* Problem description *
In the data, find each line where the word "positions" appears and list that line.

════════════════════

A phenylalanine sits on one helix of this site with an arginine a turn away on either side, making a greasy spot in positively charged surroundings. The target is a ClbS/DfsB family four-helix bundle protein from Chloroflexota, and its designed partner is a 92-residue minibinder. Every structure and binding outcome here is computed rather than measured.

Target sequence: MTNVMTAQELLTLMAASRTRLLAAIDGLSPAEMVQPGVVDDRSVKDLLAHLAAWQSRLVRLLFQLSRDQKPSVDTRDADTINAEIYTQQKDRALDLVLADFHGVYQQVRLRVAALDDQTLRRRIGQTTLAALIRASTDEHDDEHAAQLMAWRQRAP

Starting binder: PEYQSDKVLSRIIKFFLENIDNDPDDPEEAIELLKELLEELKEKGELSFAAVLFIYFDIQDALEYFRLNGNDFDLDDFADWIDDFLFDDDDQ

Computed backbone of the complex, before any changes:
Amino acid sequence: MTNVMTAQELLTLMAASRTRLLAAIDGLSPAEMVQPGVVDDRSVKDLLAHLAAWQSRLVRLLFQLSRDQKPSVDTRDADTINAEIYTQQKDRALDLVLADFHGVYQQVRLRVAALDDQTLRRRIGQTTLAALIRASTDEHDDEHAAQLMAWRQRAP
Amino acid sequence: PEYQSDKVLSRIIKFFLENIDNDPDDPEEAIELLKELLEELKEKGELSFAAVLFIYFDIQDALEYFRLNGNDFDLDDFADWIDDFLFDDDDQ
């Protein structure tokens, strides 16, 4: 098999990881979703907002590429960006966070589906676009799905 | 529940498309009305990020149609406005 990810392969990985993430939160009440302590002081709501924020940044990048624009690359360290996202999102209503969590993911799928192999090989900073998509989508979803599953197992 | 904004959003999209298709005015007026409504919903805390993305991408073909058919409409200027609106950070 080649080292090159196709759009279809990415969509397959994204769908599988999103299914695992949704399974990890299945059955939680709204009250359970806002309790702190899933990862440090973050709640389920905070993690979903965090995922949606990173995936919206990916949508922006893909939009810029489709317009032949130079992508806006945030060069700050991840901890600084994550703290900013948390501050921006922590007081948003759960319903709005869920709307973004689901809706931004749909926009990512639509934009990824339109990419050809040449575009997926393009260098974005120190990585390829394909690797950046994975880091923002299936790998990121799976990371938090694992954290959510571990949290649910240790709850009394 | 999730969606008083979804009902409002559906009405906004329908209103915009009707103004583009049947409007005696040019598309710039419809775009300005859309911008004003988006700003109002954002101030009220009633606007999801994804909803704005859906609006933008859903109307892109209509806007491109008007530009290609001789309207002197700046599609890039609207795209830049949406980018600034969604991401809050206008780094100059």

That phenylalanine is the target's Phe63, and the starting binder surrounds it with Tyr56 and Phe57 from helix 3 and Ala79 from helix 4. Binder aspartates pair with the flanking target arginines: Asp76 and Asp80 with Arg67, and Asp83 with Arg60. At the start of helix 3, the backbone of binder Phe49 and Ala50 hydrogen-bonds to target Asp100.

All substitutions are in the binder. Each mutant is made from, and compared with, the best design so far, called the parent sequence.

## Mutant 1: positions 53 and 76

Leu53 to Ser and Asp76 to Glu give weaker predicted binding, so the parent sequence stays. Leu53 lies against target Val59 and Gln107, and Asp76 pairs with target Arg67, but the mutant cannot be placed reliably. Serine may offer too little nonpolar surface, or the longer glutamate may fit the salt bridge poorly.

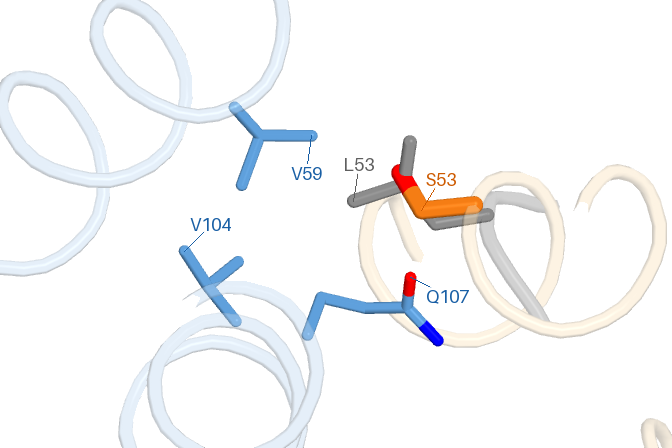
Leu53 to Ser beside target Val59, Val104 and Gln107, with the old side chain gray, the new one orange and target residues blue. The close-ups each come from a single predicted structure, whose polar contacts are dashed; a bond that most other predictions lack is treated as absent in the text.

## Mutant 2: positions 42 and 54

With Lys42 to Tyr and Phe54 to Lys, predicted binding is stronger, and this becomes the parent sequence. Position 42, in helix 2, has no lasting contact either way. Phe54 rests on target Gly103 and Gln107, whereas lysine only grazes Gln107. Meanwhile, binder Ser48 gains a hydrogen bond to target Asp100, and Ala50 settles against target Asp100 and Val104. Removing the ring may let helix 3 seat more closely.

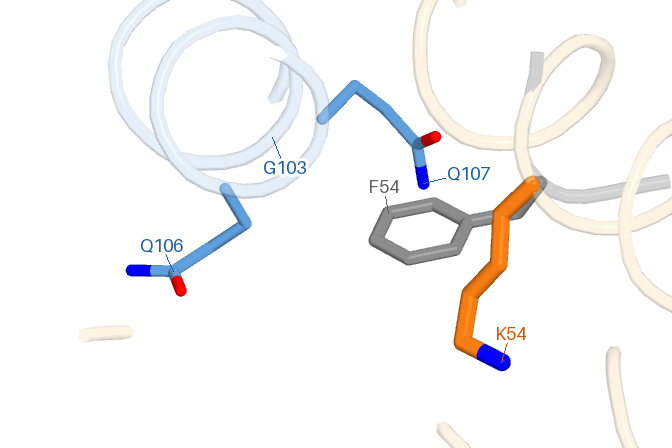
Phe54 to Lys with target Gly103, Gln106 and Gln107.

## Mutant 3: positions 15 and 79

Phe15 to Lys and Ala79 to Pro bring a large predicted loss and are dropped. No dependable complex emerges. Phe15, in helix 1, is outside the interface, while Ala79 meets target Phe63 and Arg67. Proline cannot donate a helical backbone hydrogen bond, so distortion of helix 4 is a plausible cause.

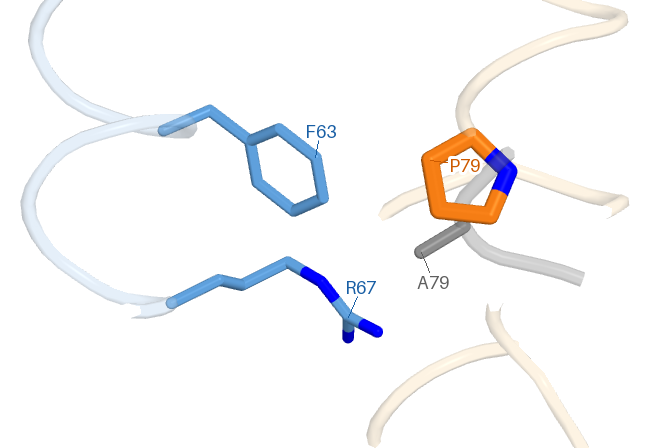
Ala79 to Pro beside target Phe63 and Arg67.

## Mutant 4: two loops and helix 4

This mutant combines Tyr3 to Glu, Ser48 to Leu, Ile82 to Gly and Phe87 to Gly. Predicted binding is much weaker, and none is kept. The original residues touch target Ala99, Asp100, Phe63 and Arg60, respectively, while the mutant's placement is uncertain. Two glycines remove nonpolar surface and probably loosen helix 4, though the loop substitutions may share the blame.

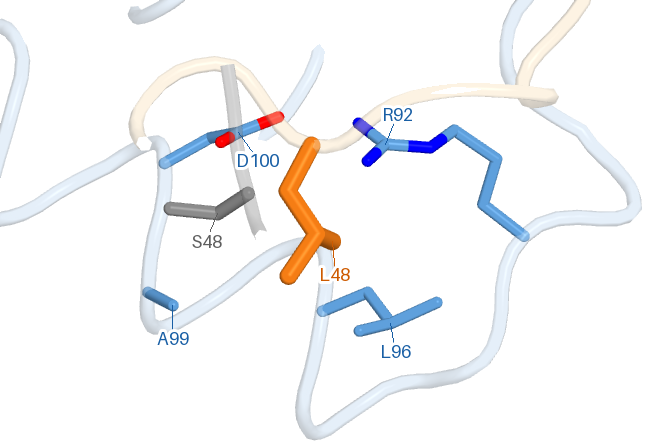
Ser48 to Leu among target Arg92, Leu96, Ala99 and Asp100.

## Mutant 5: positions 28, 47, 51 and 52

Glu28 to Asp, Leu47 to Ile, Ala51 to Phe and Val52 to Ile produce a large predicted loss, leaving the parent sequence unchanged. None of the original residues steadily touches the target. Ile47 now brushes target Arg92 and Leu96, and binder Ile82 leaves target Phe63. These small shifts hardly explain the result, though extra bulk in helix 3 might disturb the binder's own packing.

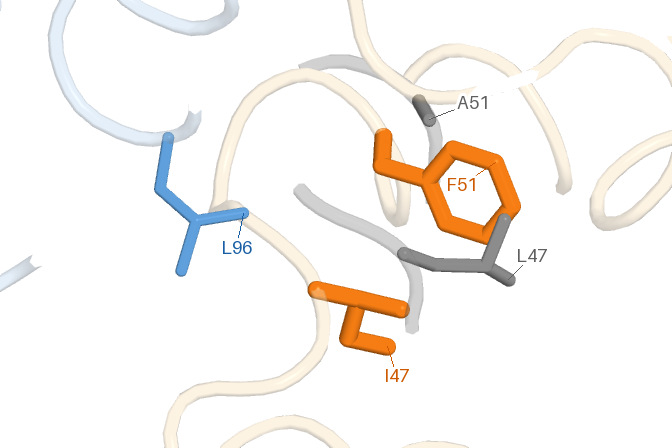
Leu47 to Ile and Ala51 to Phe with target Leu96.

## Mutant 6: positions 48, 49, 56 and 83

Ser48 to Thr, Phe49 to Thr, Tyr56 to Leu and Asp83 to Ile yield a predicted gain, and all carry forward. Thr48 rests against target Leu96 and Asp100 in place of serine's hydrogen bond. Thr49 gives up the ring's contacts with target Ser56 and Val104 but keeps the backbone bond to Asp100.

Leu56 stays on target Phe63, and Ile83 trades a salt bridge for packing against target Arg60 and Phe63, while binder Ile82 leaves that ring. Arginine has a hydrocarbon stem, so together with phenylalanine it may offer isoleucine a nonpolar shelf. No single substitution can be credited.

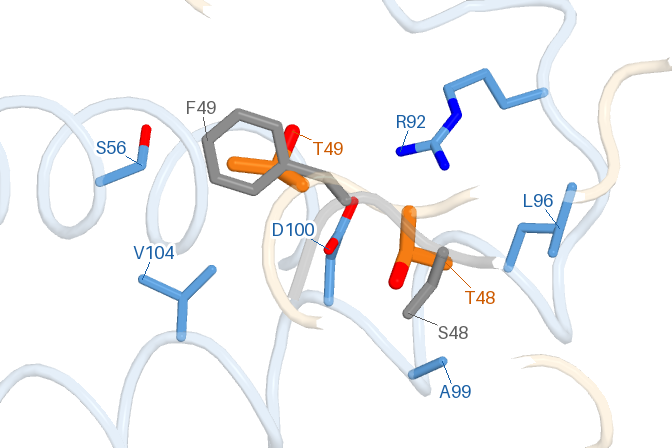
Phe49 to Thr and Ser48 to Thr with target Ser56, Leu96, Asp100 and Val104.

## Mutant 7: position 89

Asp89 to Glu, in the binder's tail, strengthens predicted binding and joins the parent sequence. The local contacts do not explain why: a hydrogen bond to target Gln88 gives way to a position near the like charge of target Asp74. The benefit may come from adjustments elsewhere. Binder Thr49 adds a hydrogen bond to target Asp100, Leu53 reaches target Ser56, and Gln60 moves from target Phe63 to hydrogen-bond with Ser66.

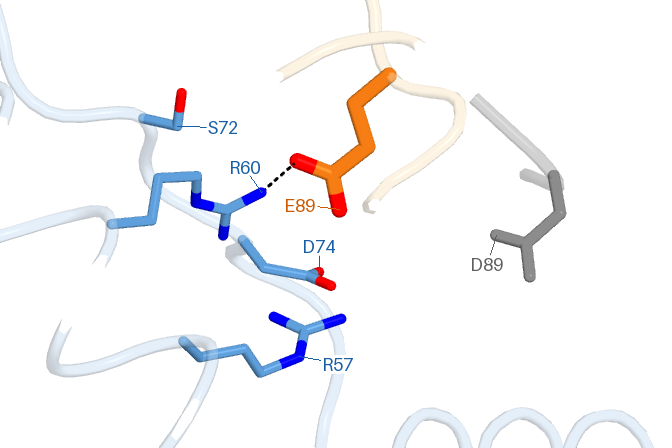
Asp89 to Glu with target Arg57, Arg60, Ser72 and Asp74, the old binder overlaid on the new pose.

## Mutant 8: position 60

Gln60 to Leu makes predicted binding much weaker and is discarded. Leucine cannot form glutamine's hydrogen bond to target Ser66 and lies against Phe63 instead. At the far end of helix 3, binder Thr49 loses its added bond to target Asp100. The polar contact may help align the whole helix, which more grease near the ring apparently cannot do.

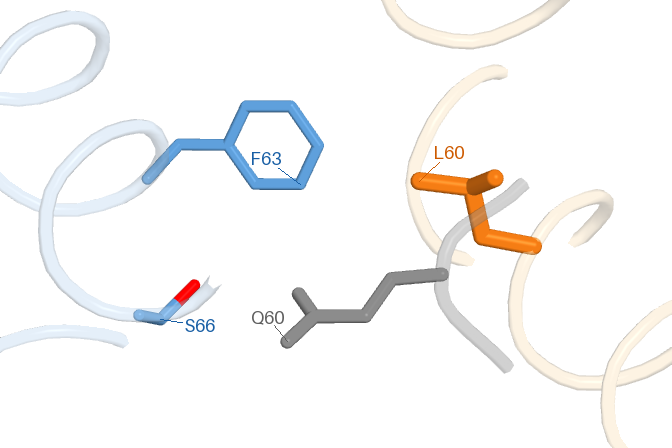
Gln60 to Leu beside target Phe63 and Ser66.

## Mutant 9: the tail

════════════════════

* Solution *
## Mutant 1: positions 53 and 76
## Mutant 2: positions 42 and 54
## Mutant 3: positions 15 and 79
## Mutant 5: positions 28, 47, 51 and 52
## Mutant 6: positions 48, 49, 56 and 83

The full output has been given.